One of the prime examples is the sudden growth in interest for the Bitcoin-linked Greyscale fund in August 2017, which drove its price by over 110% than that of the actual underlying Bitcoin assets. Given this background, demand for securitized crypto assets and crypto derivatives in the next five years is expected to continue to skyrocket.
Investors wishing to acquire crypto assets or exposure to the cryptocurrency growth are now presented with two options – either to purchase “raw” cryptocurrency over a cryptocurrency exchange or purchase a proxy through traditional financial markets. While both avenues are open to individual investors, for multiple reasons, the former is more or less closed to most institutional investors such as pension funds.
Some of the principal issues include a lack of titled rights usable by institutional investors; the lack of a legal framework to enable judicial recovery in case of disputes; and the substantial risk of theft due to security breaches. Cryptoassets cannot be audited at least by the Big Four accounting firms, and cannot be used as collateral within the standard commercial bank framework.
Currently, most trading of cryptocurrencies is done via OTC or crypto exchange channels, all of which carry significant settlement and clearing risks. Furthermore, Blockchain transactions are final and irrevocable regardless of the legal contract states, and these digital assets are not governed by any sovereign state. While this may be desirable for some individual investors, it is a red flag for financial institutions.
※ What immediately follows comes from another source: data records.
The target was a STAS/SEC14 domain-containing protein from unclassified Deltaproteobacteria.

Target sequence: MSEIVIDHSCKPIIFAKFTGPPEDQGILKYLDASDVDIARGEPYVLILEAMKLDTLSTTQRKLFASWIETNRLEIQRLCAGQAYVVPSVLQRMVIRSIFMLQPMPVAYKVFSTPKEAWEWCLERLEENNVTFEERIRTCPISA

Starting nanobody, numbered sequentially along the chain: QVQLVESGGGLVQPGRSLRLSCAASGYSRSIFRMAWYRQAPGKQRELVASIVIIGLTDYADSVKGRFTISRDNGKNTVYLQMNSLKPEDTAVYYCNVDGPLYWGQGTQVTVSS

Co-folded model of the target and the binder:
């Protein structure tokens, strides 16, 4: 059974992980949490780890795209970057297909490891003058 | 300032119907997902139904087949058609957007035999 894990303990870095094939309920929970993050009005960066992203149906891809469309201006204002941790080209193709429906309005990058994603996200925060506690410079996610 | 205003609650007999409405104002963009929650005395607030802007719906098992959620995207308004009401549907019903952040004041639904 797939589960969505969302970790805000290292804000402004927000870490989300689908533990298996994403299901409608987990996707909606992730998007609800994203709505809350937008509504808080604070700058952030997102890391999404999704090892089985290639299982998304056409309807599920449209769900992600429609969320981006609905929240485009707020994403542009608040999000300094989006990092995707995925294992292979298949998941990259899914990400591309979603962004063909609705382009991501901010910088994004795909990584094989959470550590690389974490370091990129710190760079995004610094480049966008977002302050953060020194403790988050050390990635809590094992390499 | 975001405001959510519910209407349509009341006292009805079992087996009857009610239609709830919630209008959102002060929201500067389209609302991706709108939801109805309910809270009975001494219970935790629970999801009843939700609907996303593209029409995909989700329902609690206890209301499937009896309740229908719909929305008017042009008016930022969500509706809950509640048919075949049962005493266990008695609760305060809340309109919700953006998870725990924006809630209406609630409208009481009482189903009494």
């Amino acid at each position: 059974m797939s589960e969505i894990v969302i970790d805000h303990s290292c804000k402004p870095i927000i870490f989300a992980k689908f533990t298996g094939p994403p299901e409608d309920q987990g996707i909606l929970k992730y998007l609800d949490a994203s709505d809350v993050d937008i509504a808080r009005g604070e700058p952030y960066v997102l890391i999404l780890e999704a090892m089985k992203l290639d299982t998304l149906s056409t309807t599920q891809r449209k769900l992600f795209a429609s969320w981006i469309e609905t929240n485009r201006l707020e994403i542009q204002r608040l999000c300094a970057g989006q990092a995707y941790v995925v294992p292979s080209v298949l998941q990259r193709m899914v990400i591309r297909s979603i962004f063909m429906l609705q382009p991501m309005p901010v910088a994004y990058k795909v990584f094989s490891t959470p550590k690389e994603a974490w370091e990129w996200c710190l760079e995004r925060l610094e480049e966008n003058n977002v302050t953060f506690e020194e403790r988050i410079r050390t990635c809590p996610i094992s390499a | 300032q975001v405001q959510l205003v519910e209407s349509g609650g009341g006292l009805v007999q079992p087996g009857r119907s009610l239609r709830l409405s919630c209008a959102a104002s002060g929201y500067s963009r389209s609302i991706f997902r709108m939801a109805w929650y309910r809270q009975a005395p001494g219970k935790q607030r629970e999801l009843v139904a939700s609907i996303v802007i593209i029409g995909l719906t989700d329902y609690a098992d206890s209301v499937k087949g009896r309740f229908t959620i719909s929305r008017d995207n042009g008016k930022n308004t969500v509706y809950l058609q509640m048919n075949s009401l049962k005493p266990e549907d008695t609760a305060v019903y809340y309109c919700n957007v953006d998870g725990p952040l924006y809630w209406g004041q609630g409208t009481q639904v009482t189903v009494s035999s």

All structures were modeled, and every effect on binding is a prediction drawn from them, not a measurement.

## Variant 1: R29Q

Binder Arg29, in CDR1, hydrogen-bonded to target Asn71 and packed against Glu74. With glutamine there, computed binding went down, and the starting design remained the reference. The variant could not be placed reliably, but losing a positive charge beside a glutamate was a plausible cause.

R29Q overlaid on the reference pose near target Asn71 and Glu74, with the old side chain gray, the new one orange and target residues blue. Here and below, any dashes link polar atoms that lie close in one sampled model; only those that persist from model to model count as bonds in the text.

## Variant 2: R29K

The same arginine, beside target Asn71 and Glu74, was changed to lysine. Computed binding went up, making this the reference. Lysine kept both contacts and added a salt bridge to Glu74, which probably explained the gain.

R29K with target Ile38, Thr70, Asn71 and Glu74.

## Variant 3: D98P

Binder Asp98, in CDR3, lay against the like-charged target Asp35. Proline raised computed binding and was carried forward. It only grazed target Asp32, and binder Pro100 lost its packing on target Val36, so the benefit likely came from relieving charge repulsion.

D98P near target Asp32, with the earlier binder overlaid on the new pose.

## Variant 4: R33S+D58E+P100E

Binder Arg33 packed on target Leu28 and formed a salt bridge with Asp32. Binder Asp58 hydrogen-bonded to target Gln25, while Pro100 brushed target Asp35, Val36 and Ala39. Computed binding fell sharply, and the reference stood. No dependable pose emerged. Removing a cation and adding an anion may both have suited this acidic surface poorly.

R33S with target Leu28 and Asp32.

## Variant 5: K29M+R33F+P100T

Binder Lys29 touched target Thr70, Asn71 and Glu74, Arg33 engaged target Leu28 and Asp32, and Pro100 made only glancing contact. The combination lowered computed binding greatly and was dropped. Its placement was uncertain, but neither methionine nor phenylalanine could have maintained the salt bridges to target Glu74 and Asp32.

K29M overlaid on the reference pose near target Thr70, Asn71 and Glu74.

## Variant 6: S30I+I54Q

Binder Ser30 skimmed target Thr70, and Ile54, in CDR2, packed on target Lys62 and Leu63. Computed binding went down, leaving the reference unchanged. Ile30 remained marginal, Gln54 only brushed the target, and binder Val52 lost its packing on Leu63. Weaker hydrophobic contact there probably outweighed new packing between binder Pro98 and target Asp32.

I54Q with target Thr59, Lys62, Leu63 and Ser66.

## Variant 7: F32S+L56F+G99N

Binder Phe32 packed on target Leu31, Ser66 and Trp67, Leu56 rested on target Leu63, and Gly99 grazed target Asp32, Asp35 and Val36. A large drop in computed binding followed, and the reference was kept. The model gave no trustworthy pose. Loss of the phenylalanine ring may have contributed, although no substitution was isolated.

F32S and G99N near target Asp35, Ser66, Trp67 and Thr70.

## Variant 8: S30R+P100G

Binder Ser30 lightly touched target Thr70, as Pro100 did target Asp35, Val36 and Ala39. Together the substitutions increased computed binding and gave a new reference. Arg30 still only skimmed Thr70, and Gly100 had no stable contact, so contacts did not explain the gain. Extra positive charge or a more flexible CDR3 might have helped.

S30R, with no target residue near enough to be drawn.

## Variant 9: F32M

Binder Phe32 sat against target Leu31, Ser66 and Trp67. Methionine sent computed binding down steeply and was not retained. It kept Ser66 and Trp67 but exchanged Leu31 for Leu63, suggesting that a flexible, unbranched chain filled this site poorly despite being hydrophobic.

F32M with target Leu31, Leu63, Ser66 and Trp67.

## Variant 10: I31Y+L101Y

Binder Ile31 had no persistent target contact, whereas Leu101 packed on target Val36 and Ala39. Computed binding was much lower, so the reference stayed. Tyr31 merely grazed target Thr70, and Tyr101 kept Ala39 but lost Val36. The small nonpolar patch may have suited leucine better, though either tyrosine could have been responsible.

While traditional financial markets do offer a few limited avenues, the supply is insufficient, both in terms of quantity and variety. As a result, it has so far been difficult for institutional investors to take advantage of this growth. For example, while investors may purchase Grayscale fund shares, the substantial premiums charged on these results in the price of these shares not always moving in tandem with those of the underlying assets, making them unreliable vehicles for investments. At the same time, there is virtually no way to gain exposure to other leading cryptocurrencies such as Bitcoin Cash or Ethereum.
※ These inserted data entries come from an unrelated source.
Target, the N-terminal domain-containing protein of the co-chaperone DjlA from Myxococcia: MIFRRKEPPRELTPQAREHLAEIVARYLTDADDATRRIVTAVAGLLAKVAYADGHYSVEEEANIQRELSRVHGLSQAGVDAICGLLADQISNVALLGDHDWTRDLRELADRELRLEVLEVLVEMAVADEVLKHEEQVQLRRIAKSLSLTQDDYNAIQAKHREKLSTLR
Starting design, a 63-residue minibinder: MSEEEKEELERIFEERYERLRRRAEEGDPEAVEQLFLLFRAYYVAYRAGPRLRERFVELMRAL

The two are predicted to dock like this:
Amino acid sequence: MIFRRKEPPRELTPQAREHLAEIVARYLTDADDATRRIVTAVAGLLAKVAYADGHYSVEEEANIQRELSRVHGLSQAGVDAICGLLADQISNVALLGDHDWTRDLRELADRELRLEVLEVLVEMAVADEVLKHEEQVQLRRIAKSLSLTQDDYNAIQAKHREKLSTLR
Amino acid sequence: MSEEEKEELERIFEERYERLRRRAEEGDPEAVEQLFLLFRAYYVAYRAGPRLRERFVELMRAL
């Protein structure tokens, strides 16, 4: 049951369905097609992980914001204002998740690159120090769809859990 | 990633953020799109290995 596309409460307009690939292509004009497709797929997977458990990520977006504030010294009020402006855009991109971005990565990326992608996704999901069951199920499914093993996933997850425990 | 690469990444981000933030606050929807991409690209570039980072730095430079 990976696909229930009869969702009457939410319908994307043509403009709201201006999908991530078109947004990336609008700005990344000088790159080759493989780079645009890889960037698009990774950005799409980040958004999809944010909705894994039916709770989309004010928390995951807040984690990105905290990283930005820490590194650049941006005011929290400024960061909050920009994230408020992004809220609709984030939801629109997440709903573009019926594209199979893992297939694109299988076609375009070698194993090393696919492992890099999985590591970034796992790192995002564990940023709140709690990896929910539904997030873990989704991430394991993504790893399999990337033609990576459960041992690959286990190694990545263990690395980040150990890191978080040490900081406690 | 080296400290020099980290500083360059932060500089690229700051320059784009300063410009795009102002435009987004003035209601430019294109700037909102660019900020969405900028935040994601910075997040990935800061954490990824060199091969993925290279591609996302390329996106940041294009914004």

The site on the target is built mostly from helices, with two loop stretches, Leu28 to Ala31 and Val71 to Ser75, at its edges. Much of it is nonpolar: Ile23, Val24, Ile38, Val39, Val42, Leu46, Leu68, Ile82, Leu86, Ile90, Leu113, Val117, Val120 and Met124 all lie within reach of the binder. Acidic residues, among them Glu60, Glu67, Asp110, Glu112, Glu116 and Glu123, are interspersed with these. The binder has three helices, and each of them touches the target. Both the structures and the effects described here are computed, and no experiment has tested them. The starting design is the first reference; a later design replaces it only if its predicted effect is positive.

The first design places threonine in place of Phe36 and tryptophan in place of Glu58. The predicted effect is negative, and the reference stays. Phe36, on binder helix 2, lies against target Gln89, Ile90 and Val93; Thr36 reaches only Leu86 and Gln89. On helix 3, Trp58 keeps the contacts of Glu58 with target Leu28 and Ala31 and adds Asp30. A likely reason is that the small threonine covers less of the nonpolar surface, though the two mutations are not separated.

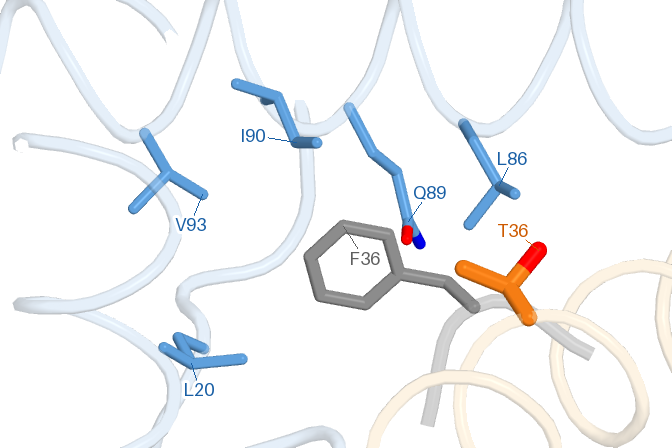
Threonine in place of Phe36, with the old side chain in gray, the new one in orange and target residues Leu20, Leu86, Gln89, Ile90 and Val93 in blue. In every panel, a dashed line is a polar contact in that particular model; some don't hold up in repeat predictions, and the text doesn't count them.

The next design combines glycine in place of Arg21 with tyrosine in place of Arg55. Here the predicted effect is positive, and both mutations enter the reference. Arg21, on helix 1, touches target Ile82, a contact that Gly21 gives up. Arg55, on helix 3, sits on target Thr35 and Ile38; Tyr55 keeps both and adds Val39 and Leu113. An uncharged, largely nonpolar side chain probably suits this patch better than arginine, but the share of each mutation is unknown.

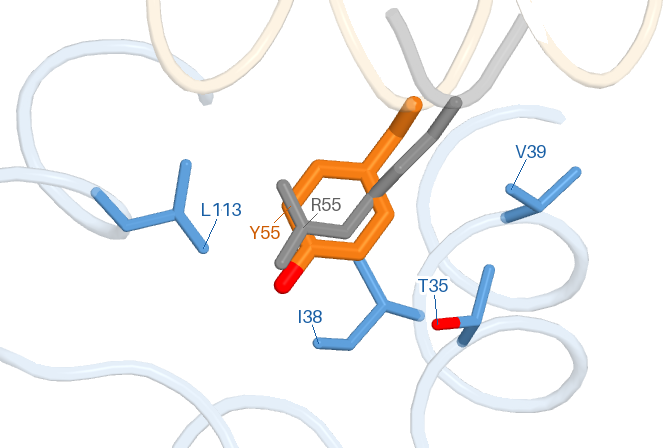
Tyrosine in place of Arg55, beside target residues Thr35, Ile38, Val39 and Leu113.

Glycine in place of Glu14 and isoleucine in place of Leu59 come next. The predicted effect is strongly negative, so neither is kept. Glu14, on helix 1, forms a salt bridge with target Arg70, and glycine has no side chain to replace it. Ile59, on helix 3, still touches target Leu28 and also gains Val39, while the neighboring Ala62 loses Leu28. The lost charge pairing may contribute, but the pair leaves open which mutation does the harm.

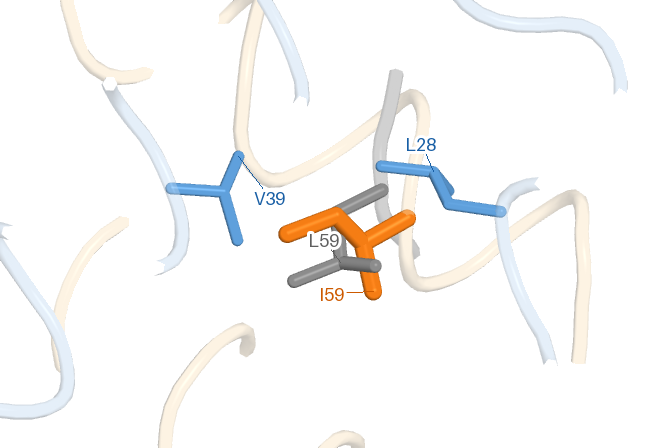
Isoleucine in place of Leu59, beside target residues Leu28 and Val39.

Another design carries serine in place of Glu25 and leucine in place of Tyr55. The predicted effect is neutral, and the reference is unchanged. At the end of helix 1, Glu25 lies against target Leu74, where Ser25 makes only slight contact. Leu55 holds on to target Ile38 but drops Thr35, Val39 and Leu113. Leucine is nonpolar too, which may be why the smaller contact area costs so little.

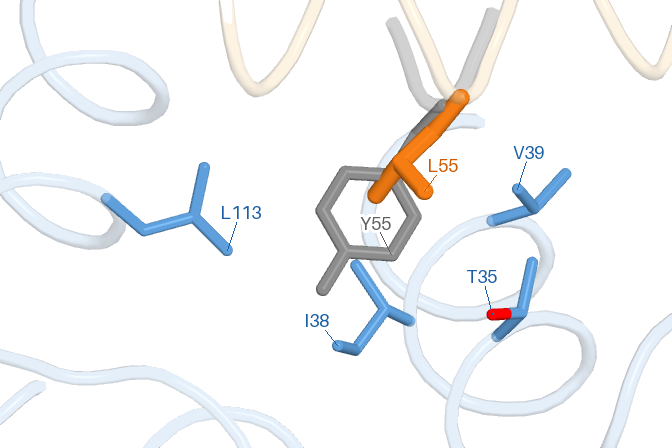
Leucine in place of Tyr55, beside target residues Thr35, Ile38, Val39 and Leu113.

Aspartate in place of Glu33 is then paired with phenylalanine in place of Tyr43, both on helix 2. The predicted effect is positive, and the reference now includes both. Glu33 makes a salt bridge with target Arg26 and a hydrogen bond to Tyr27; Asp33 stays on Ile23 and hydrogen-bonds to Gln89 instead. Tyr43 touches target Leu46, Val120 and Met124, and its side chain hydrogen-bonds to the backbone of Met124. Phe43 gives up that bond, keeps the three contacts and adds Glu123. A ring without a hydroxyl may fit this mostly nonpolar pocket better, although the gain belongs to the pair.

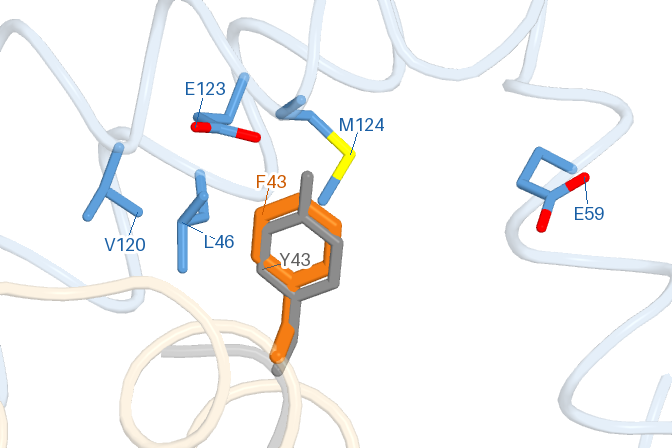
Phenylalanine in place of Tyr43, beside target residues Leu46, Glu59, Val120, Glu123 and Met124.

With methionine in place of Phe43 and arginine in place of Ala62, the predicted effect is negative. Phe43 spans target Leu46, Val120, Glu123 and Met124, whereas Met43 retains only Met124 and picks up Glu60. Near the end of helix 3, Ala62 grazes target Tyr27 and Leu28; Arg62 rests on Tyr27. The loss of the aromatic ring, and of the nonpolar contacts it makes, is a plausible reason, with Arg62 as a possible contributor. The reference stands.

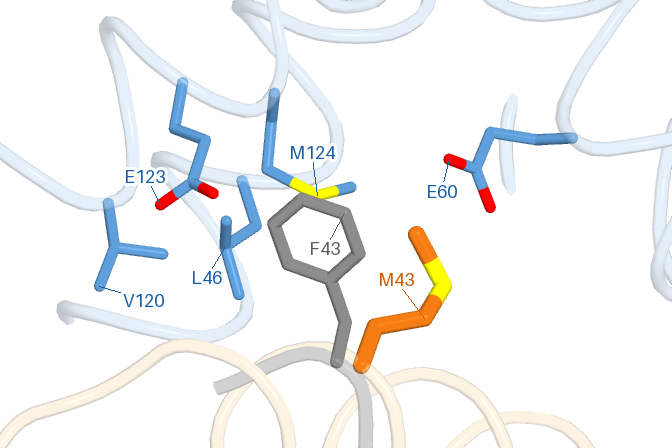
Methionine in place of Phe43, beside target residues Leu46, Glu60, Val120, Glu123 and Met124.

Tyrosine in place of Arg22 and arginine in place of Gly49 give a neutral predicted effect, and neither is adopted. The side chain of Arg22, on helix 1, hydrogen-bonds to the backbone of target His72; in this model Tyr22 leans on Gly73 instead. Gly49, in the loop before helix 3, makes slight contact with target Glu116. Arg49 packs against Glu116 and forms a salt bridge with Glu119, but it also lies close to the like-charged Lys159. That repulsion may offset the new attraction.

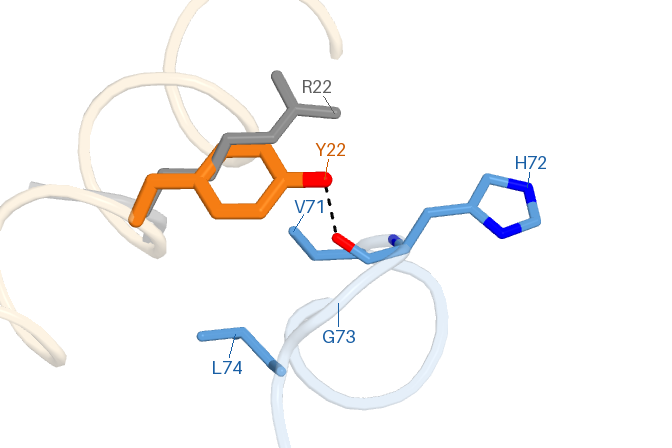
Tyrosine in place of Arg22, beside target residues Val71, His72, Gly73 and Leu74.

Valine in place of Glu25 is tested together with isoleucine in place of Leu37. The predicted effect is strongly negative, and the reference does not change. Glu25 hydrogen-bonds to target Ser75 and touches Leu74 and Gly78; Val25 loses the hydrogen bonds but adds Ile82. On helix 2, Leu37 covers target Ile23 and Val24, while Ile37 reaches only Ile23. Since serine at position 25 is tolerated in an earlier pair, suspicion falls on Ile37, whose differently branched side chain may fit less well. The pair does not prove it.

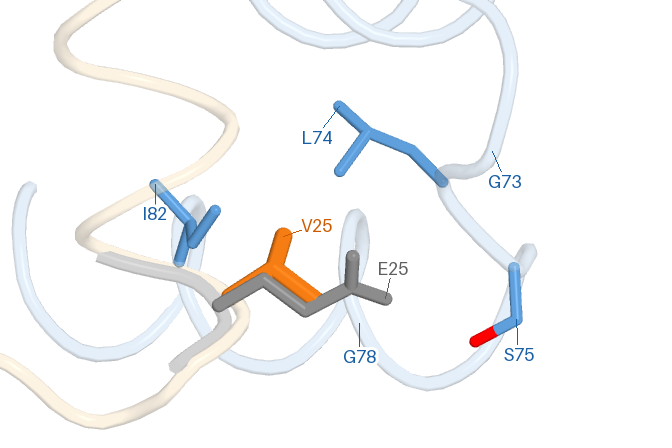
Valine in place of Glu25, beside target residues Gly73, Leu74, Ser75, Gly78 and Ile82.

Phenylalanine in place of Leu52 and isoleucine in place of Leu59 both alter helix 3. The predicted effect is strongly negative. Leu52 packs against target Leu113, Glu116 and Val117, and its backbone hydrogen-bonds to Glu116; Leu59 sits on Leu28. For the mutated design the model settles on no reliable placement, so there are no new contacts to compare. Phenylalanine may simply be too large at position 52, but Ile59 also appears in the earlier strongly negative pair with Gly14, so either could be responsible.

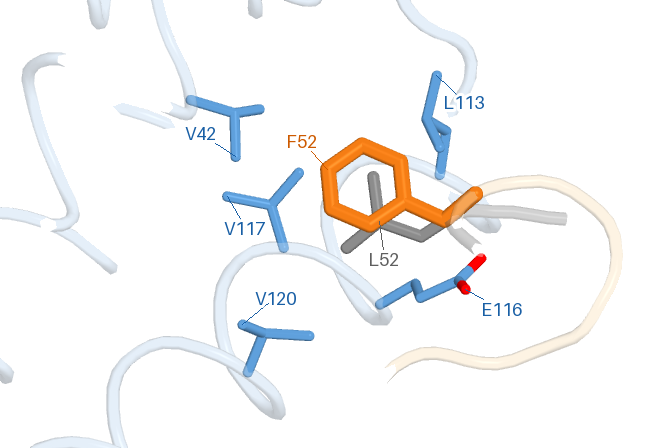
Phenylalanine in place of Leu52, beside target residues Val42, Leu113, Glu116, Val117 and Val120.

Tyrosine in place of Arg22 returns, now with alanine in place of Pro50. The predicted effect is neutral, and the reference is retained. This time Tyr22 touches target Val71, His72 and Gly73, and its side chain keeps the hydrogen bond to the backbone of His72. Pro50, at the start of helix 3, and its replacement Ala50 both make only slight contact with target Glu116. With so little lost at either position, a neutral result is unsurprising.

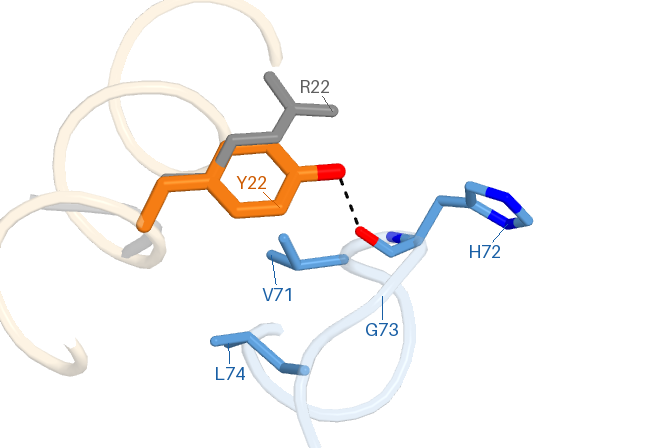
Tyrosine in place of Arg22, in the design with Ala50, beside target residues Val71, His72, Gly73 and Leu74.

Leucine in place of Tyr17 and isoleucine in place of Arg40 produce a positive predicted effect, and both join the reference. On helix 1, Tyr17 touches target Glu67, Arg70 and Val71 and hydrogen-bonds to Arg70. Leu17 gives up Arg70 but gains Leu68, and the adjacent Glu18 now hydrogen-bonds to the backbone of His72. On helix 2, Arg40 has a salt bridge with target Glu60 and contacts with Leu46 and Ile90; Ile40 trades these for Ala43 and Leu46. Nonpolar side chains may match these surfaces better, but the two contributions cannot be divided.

Some of the other disadvantages presented by the products currently available in the market include exposure of investors to the credit risk of the issuer as it only provides indirect exposure to underlying assets. It ends up creating a massive risk for the investors as they could end up losing money if the fund owner goes bankrupt. With all these barriers in place, legacy investors are staying at arm’s length from capitalizing on the emerging opportunities in the industry.
Evgeny Xata, CEO of Luxembourg-based CyberTrust, suggests that a flexible supply of securitized crypto notes could solve some of these problems and that making securitized crypto more accessible will also provide the basis for derivative products such as 3x long BTC. Some financial services companies and fund managers are working on such solutions, but of course, the process is not easy. CyberTrust plans to launch its Global Crypto Notes early in 2018.